FERC’s response has been to continue to ignore upstream and downstream effects in permitting, arguing that nobody can foresee the effects of pipeline projects on climate change, and besides, they wouldn’t have all the information needed to conduct such an analysis because most of the needed information is held by third parties, such as their customers and the drilling companies.

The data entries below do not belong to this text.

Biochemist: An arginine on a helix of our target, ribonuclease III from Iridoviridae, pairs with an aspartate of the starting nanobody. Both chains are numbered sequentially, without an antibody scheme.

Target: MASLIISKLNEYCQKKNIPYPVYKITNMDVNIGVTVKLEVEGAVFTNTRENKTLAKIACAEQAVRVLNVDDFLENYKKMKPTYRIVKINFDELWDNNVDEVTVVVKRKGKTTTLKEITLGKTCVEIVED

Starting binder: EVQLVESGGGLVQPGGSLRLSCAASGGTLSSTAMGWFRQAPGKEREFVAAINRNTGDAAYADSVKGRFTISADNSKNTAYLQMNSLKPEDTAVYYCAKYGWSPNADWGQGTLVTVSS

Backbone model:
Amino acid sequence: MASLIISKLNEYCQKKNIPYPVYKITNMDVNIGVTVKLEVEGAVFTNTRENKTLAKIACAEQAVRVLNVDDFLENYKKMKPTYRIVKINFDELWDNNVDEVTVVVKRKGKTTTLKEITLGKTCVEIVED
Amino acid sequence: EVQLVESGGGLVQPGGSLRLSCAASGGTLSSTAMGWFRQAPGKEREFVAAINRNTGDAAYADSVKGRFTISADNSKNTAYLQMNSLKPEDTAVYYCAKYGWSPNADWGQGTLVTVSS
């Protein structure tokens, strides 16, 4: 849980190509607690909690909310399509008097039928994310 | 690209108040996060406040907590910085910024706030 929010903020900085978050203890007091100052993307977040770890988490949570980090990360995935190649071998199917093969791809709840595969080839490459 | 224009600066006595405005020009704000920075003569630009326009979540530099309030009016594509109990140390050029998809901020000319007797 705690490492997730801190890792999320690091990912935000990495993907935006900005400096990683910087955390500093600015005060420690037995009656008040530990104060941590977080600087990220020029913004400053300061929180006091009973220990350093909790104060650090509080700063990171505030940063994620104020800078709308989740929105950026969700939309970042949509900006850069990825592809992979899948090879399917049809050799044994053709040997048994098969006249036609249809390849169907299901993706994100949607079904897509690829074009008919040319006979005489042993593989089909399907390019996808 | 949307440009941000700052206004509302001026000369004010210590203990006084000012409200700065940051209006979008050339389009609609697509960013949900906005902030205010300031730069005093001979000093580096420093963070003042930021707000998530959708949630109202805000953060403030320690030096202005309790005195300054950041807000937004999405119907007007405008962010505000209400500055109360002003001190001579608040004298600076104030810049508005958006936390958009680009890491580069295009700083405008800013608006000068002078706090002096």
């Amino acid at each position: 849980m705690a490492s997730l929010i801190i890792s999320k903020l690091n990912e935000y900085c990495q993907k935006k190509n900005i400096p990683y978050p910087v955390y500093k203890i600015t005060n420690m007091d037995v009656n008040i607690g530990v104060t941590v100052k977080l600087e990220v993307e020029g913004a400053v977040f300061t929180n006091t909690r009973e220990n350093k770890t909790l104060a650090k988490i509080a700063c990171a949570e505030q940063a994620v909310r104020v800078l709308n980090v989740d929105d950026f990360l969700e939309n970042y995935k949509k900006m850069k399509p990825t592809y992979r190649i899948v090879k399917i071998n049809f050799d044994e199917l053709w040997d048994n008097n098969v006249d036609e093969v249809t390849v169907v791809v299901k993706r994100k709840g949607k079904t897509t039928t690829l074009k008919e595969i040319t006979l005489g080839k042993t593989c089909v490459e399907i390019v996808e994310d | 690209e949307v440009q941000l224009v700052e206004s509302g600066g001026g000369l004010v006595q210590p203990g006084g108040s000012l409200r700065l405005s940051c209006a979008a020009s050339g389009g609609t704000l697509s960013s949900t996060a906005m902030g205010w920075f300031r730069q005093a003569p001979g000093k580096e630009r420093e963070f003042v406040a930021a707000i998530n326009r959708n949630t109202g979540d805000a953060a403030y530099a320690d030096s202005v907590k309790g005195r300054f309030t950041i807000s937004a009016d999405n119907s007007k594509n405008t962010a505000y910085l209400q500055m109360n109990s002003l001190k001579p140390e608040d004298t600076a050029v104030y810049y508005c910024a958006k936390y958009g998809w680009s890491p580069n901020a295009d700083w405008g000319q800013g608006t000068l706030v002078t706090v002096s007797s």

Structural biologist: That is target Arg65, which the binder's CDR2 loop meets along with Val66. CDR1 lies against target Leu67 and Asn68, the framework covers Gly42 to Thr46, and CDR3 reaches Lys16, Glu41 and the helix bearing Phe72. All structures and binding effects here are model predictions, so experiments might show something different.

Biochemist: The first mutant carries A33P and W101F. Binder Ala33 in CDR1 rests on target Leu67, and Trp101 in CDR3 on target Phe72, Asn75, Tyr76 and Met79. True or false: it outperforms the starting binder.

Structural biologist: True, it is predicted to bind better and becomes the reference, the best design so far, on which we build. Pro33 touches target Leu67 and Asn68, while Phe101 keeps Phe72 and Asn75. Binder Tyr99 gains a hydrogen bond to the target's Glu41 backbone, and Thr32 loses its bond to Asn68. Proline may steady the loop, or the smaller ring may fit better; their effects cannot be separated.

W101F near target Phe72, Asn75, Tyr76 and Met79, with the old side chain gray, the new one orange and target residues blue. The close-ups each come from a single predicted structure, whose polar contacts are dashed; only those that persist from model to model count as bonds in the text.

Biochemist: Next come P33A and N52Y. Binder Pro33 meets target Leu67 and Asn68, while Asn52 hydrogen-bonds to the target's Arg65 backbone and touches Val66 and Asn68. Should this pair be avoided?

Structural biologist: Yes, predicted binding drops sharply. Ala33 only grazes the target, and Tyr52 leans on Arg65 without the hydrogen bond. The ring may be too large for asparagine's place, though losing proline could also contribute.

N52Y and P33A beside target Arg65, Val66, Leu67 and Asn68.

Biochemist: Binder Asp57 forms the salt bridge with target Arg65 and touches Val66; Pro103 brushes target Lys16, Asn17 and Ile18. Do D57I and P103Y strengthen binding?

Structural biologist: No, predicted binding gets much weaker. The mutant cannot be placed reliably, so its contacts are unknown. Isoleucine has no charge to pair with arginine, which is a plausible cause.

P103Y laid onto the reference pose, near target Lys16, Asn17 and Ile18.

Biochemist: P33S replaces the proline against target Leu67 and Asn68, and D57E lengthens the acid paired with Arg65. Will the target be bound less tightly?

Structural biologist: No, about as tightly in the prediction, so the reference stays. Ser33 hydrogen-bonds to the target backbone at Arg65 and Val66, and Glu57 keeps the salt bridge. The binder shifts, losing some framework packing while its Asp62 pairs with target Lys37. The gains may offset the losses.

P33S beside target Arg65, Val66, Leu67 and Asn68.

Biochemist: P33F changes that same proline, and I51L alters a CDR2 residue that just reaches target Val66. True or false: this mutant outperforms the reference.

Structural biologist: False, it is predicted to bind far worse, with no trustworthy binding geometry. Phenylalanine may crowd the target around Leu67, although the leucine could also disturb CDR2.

This is where the next lawsuit against FERC comes in. Birckhead v. FERC (2019) was a lawsuit in which the D.C. Circuit Court of Appeals again had to tell FERC that upstream and downstream effects of a pipeline were a required part of the environmental review under NEPA. FERC argued that such an analysis could not be done. Climate change is complex, and nobody can foresee the consequences of a pipeline project. In order to attempt such an analysis, they would need information that is not accessible to them, but is held by their customers and their suppliers. The Court said that getting such information should be fairly simple, and that the analysis must be done. So now can we declare victory? No, not yet. It’s a subtle legal point, but the case before the court in Birckhead v. FERC did not directly ask about the inclusion of upstream and downstream effects, so although the court stated its position on this matter in its discussion of the case before it, it was not binding.

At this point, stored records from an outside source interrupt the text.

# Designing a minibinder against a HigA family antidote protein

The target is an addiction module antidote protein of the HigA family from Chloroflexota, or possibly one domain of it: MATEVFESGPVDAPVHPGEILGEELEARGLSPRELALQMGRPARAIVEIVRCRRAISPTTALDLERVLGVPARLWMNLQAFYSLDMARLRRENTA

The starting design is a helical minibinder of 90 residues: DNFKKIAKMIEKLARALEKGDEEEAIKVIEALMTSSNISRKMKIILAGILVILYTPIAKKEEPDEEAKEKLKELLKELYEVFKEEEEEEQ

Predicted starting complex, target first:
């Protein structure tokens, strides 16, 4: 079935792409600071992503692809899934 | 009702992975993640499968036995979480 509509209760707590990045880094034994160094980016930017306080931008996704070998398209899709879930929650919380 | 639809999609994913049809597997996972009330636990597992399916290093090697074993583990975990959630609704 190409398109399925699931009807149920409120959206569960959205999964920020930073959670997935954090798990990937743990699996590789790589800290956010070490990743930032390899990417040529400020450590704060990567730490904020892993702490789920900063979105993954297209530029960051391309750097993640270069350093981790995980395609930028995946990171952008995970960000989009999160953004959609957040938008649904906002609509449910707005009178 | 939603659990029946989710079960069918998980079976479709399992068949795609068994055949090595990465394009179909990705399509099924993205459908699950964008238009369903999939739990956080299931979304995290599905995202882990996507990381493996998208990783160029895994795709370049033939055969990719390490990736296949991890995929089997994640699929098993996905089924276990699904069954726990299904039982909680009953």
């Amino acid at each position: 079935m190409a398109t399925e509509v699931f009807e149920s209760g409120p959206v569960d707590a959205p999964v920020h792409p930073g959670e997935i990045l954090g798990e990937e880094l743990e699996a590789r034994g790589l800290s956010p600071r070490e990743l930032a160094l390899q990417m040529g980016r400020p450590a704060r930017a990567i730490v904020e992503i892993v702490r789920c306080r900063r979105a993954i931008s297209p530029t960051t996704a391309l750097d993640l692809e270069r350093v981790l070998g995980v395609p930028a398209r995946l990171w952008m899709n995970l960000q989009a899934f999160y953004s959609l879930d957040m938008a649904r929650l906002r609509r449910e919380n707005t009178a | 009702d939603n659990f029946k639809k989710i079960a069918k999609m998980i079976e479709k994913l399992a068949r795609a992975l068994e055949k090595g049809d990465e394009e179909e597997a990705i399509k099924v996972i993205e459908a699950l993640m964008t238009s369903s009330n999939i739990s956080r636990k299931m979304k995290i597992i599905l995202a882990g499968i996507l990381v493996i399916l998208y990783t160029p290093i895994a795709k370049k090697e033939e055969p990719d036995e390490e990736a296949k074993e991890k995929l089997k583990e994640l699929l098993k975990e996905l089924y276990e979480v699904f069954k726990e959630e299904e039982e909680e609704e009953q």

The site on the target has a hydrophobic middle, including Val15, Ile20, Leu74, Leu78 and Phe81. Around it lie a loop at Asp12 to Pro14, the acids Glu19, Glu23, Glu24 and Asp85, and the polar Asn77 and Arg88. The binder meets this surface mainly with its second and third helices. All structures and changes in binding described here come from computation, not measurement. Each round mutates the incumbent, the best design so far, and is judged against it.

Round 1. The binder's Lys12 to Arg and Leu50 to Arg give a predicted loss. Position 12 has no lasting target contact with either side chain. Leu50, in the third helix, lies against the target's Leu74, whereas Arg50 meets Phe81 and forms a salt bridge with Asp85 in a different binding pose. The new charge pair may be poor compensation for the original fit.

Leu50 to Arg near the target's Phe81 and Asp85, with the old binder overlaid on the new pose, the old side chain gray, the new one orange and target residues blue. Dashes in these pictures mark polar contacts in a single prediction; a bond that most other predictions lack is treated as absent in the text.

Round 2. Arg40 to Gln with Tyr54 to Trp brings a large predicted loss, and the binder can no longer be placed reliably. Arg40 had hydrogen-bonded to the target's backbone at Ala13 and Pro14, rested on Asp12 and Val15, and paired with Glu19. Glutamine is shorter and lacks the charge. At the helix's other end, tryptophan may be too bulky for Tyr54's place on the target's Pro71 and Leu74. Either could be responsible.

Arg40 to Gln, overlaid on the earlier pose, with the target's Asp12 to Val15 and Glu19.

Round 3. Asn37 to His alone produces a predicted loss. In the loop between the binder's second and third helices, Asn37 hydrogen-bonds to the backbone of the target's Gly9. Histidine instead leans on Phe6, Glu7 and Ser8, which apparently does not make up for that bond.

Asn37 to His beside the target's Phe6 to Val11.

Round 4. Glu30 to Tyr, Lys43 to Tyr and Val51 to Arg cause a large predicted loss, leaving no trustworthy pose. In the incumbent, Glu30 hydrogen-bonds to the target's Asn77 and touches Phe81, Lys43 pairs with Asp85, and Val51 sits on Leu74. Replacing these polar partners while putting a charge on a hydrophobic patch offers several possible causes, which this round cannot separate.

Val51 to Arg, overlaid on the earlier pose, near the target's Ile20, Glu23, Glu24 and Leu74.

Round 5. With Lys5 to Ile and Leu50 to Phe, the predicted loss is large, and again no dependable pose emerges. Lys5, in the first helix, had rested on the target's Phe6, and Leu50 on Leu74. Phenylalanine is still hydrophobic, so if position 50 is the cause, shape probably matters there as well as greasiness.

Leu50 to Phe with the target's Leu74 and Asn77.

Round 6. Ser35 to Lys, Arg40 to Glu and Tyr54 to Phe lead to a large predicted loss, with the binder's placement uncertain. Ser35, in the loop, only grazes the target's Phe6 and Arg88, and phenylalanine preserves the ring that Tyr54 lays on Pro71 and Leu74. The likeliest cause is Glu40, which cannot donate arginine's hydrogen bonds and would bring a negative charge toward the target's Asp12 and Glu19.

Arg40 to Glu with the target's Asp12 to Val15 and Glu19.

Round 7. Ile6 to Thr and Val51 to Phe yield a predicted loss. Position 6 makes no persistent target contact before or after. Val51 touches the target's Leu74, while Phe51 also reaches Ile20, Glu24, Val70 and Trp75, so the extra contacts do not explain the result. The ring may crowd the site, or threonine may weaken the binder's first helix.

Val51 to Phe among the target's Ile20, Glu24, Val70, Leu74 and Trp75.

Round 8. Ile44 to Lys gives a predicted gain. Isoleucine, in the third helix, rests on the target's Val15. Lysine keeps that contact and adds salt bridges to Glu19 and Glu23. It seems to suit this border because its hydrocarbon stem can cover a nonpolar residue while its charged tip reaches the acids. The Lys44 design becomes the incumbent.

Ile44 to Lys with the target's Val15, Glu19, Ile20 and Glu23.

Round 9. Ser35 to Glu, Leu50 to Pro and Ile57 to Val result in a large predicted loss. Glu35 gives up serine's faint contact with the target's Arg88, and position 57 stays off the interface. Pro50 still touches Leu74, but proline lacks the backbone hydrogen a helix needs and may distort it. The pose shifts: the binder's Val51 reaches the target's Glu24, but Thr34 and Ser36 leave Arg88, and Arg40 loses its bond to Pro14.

That’s where our lawsuit comes in. The case centers on a project in Agawam, Massachusetts that involves the construction of a couple of miles of new pipeline and a new mega-compressor station. Food and Water Watch is supplying the lawyers and legal expertise. BEAT is providing the legal standing, since we have been involved in the fight against this project in Agawam for some time. together we are arguing that once again FERC has refused to consider upstream and downstream effects of a project in issuing a Certificate of Public Convenience and Necessity. We believe we have given the Court every opportunity to restate their position in a case that specifically asks about upstream and downstream effects. We also will be asking the Court to hold FERC accountable for the full environmental analysis required under NEPA. In addition to the upstream and downstream effects, we believe that the new construction will pose a substantial health threat to the residents of the Springfield and Agawam region. The American Allergy and Asthma Association reports that the Springfield, Massachusetts area is the worst region in the country for asthmatics. Asthma is, of course, triggered and exacerbated by airborne pollutants, including those that routinely come from natural gas compressor stations.
June 8, 2020, our case went to federal court to consider challenges to our (BEAT’s and Food and Water Watch’s) legal standing and to face any challenges by FERC to dismiss the case. Surprisingly, there were no motions to dismiss, nor were there any challenges to our standing. Next the case should move quickly to briefings on the merit of the case, and then on to the case itself. Keep your fingers crossed. We will keep you posted.